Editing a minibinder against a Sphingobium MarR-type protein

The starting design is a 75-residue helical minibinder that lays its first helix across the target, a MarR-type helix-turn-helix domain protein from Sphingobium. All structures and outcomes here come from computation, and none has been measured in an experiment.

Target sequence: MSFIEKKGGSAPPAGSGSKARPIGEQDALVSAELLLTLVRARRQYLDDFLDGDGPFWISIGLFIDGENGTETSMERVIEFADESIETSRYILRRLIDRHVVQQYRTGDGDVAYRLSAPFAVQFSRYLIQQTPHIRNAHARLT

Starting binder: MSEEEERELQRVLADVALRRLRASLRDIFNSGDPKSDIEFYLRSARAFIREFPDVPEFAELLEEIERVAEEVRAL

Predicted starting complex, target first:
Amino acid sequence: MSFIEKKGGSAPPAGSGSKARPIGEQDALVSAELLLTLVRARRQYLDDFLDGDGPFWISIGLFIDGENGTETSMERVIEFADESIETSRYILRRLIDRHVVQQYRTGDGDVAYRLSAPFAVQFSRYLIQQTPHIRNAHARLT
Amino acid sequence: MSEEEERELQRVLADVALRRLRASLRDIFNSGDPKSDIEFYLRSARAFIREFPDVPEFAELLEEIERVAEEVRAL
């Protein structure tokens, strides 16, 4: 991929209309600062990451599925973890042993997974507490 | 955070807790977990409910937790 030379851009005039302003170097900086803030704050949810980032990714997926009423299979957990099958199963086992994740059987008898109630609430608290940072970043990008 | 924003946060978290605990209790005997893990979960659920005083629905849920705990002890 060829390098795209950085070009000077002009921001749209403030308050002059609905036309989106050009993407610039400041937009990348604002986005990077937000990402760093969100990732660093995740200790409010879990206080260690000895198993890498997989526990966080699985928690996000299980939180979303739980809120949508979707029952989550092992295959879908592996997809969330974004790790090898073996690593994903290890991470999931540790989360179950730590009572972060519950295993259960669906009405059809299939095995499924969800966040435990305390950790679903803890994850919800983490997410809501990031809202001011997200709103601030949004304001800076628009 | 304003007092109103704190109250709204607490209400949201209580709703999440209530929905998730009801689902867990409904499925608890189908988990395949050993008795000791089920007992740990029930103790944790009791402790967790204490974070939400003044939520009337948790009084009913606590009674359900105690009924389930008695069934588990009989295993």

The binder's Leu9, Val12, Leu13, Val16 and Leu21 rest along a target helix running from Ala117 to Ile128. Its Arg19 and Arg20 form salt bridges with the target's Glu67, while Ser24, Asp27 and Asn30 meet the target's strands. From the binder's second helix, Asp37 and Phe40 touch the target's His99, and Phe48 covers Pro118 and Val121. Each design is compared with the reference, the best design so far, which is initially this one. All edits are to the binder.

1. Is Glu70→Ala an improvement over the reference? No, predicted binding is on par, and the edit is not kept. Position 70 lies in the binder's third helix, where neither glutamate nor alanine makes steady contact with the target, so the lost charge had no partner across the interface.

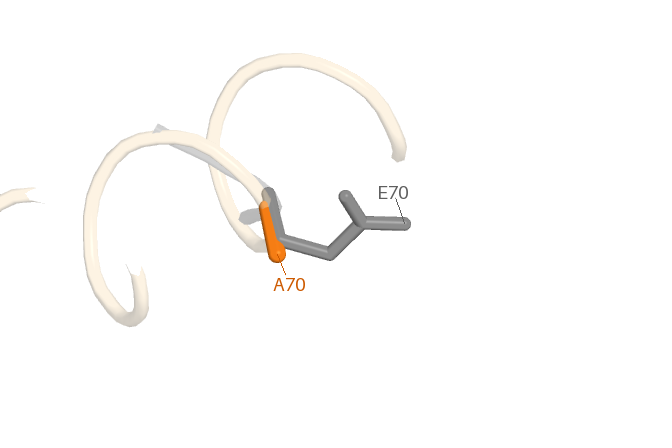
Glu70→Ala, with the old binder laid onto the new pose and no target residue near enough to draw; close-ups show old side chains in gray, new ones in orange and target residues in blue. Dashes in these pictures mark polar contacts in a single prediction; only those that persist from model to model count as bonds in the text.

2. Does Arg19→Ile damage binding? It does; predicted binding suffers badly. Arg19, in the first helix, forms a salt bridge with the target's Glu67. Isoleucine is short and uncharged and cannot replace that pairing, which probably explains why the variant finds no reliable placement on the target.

————————

State the number of lines in the records above that contain the string "minibinder", and give nothing else.

# Exercise result
2